Here are seven key factors that matter:
1. In-Stock Position
If you don’t have it, they can’t buy it. A recent survey determined that North American retailers together lose $129.5 billion in sales annually due to out-of-stocks. That’s equivalent to 4.1% of sales. Since that field includes many highly sophisticated chains with high-tech inventory systems, we have to assume that the percent of lost sales for independents is likely to be much higher. Home improvement retailers should think in terms of projects, since that’s the way customers shop. That means stocking all of the products customers will need to complete identifiable projects in stocked categories in appropriate quantities. Alternatively, they risk losing the entire sale or at least the opportunity of getting the profitable add-on sales that are needed for the project.
2. Impulse Merchandising
The main objective of every good merchant is to have their customers leave with more in their shopping cart than they came for. Costco is a master of this and has earned the reputation that “any item you go there for will cost you $300.”

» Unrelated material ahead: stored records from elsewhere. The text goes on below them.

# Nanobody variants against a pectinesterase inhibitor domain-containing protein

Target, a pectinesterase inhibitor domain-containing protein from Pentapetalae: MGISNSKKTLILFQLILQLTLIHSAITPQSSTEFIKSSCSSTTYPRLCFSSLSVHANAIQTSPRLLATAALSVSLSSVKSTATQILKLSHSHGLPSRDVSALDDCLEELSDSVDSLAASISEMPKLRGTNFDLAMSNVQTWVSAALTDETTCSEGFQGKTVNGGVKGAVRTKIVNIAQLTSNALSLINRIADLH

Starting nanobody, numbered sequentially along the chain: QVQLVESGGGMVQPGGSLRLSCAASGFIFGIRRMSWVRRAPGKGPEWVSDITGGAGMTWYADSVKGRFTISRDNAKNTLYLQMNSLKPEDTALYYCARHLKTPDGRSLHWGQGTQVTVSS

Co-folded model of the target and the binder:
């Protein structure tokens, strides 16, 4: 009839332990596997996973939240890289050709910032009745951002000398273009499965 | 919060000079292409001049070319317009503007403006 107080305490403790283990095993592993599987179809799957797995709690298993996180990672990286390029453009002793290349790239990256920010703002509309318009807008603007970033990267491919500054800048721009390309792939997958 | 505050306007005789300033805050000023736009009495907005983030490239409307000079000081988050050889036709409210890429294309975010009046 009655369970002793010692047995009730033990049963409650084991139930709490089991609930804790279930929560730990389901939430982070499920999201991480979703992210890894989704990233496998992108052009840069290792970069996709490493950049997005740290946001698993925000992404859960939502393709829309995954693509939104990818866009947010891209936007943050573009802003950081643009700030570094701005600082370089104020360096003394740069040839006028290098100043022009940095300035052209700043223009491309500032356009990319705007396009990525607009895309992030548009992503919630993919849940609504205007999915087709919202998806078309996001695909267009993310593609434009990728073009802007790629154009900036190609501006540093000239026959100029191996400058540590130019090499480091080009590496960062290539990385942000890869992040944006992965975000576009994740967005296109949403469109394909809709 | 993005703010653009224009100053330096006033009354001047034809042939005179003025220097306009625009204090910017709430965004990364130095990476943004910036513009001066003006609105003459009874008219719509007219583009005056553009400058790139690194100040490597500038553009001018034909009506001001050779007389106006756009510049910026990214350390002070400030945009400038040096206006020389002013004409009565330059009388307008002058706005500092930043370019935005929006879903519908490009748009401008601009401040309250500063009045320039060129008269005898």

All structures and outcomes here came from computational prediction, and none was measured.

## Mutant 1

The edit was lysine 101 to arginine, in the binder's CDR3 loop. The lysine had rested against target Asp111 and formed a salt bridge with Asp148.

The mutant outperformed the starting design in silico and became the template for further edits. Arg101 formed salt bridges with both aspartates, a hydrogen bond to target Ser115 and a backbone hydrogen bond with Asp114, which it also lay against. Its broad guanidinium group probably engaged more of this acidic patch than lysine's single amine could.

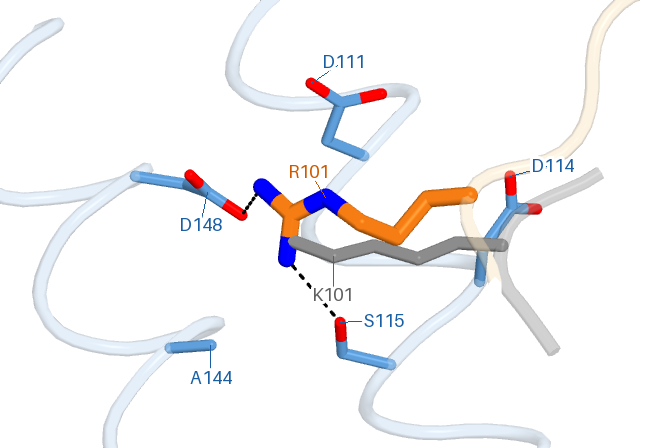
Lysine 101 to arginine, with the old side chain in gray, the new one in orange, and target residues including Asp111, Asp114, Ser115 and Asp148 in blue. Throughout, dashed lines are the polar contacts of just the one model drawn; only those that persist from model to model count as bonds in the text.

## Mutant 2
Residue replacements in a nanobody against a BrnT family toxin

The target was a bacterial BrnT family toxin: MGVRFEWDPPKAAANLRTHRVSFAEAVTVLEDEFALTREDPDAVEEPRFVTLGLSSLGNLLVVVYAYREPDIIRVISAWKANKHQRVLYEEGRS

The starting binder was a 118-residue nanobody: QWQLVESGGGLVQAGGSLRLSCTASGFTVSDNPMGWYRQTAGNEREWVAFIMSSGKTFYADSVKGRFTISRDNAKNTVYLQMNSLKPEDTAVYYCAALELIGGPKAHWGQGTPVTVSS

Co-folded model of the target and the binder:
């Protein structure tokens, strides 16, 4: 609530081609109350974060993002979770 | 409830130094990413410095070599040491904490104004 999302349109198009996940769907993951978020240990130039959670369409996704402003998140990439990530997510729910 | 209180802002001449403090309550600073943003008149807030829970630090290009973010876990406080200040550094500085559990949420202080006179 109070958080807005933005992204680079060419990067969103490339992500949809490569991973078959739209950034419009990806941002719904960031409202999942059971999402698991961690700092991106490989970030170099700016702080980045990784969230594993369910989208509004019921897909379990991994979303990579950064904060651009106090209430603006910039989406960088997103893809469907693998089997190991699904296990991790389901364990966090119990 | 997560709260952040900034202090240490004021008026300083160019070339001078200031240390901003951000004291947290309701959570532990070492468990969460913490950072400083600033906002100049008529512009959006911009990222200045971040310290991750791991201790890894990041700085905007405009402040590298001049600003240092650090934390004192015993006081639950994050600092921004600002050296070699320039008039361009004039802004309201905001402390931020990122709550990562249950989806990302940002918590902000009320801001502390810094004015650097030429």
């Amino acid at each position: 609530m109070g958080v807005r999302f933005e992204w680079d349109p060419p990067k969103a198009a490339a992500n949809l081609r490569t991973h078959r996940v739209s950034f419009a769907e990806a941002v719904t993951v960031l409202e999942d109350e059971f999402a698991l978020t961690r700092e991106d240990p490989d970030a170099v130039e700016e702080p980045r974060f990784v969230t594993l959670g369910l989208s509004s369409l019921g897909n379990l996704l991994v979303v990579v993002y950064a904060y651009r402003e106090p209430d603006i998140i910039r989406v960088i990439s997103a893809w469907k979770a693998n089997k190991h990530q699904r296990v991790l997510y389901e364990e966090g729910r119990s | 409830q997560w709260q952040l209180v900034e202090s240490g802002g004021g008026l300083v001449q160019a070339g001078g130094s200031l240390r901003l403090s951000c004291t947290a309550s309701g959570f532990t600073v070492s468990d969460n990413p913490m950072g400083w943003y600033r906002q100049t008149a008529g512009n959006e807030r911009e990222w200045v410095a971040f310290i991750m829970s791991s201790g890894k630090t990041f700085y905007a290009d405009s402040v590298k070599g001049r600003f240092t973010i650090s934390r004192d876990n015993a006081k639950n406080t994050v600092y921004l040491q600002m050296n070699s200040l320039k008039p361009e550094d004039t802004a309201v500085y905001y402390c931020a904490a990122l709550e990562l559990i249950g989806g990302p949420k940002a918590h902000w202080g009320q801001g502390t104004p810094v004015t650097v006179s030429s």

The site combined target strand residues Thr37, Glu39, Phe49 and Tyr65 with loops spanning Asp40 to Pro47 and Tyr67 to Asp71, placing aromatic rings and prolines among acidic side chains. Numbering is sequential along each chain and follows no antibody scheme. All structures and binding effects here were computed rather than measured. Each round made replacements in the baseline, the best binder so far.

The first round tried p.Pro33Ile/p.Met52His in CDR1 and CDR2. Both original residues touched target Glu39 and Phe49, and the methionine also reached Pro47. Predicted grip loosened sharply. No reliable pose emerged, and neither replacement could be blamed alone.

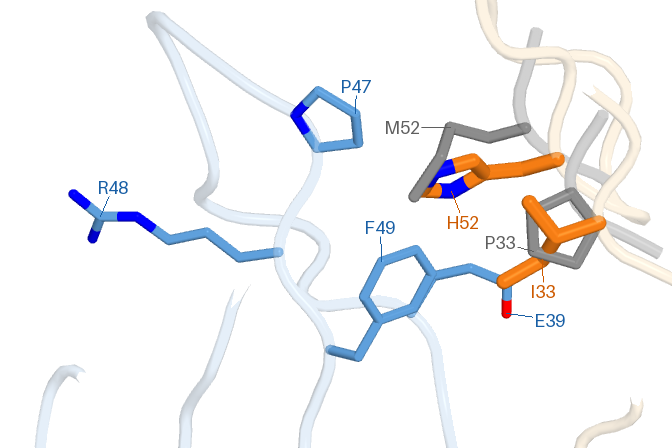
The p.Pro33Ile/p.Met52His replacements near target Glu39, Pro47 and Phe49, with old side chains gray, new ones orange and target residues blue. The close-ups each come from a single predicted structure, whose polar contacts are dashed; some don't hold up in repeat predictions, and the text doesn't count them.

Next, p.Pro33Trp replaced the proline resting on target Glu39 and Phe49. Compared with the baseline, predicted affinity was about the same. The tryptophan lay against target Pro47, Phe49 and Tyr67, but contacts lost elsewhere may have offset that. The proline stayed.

An impulse purchase is defined as any purchase a customer makes which was not pre-planned or “on their list”. A 2012 Bank of Montreal study found that the average Canadian spends over $3,700 on impulse purchases a year. Impulse purchases must be seen to be bought, which means they should be prominently displayed in a main aisle, clip-stripped, adjacent to related categories, readily visible at service areas, or at the cash. Ideal impulse items are priced under $10 and are high margin.
I know of one hardware dealer who pulls over a million dollars a year in sales from impulse items in his main aisle. Canadian Tire does a masterful job of filling your shopping cart with items you didn’t know you needed. An 8-store chain in the US Midwest added sidewinders to all of their end caps and filled them with ‘A’ items already merchandised in the store. The average margin on these items was 10% higher than the store average. Sales of these items increased an average of 180%.
3. Attentive Sales Staff
Well-trained sales staff can have a huge impact on the average ticket. Armed with product knowledge, they should have the confidence to engage customers to learn more about the projects they are working on and suggest complimentary add-on items the customer will appreciate. One of the best categories for this is paints. A heads-up sales person can make suggestions for useful sundries while the paint is mixing. This can double the sale at margins exceeding 60% and leave the customer confident that they have all the tools they need to do the job right.
4. Handy Baskets and Buggies
Customers can’t buy what they can’t carry and will head straight for the cash when they start dropping items. A 7-store hardware chain in Florida increased the number of baskets available at the front of the store and in several other strategic locations (e.g. the Electrical and Plumbing aisles). They also asked employees to offer baskets to customers entering the store. This simple change increased the average tickets in all 7 stores and by a range of 10 to 30%.
5. Clean and Appealing Ambiance
The longer a customer stays in the store, the more they will see and the more they will buy. This makes ambiance important. A recent study determined that 93% of U.S. consumers would stop visiting a retailer if they experienced some unpleasant issue with the store. A general bad odor would drive away 78% of consumers, and dirty restrooms would deter 66% from visiting again. Clear aisles, polished floors, faced-up and dust-free merchandise all set the right tone. Adding non-intrusive background music is easy, with many services available today, and does a lot to raise the spirit of staff and customers. Make sure your signage is crisp, clear, and looks professional.
6. Encouraging Store Layout
Expose customers to as much merchandise as possible. That means moving service desks farther back into the store and running as many aisles perpendicular to the main traffic areas as possible. Costco puts its fresh foods at the back of the store for a reason, as customers need to pass by a wide array of tempting merchandise on the way in and again on the way out. Make sure products are easy to find so that the time customers have to spend in the store is most productive. That means proper directional signage and well thought out product adjacencies to encourage a more complete sale.
The last way to increase the average ticket goes back to pricing. In 1999 at the height of increasing competition from Home Depot, Toronto-based Lansing Buildall staff were defensive and gun shy about pricing and the impact of the Depot price guarantee. They decided to do a thorough price check and quickly realized that, beyond the top 100 items, they were priced lower on a wide range of items. So, they increased their prices to match on several thousand SKU’s. Not one customer noticed (at least to their knowledge) and they increased the overall margin by almost 2 points, raising both the average ticket and the bottom line. They then reassured staff they had nothing to worry about.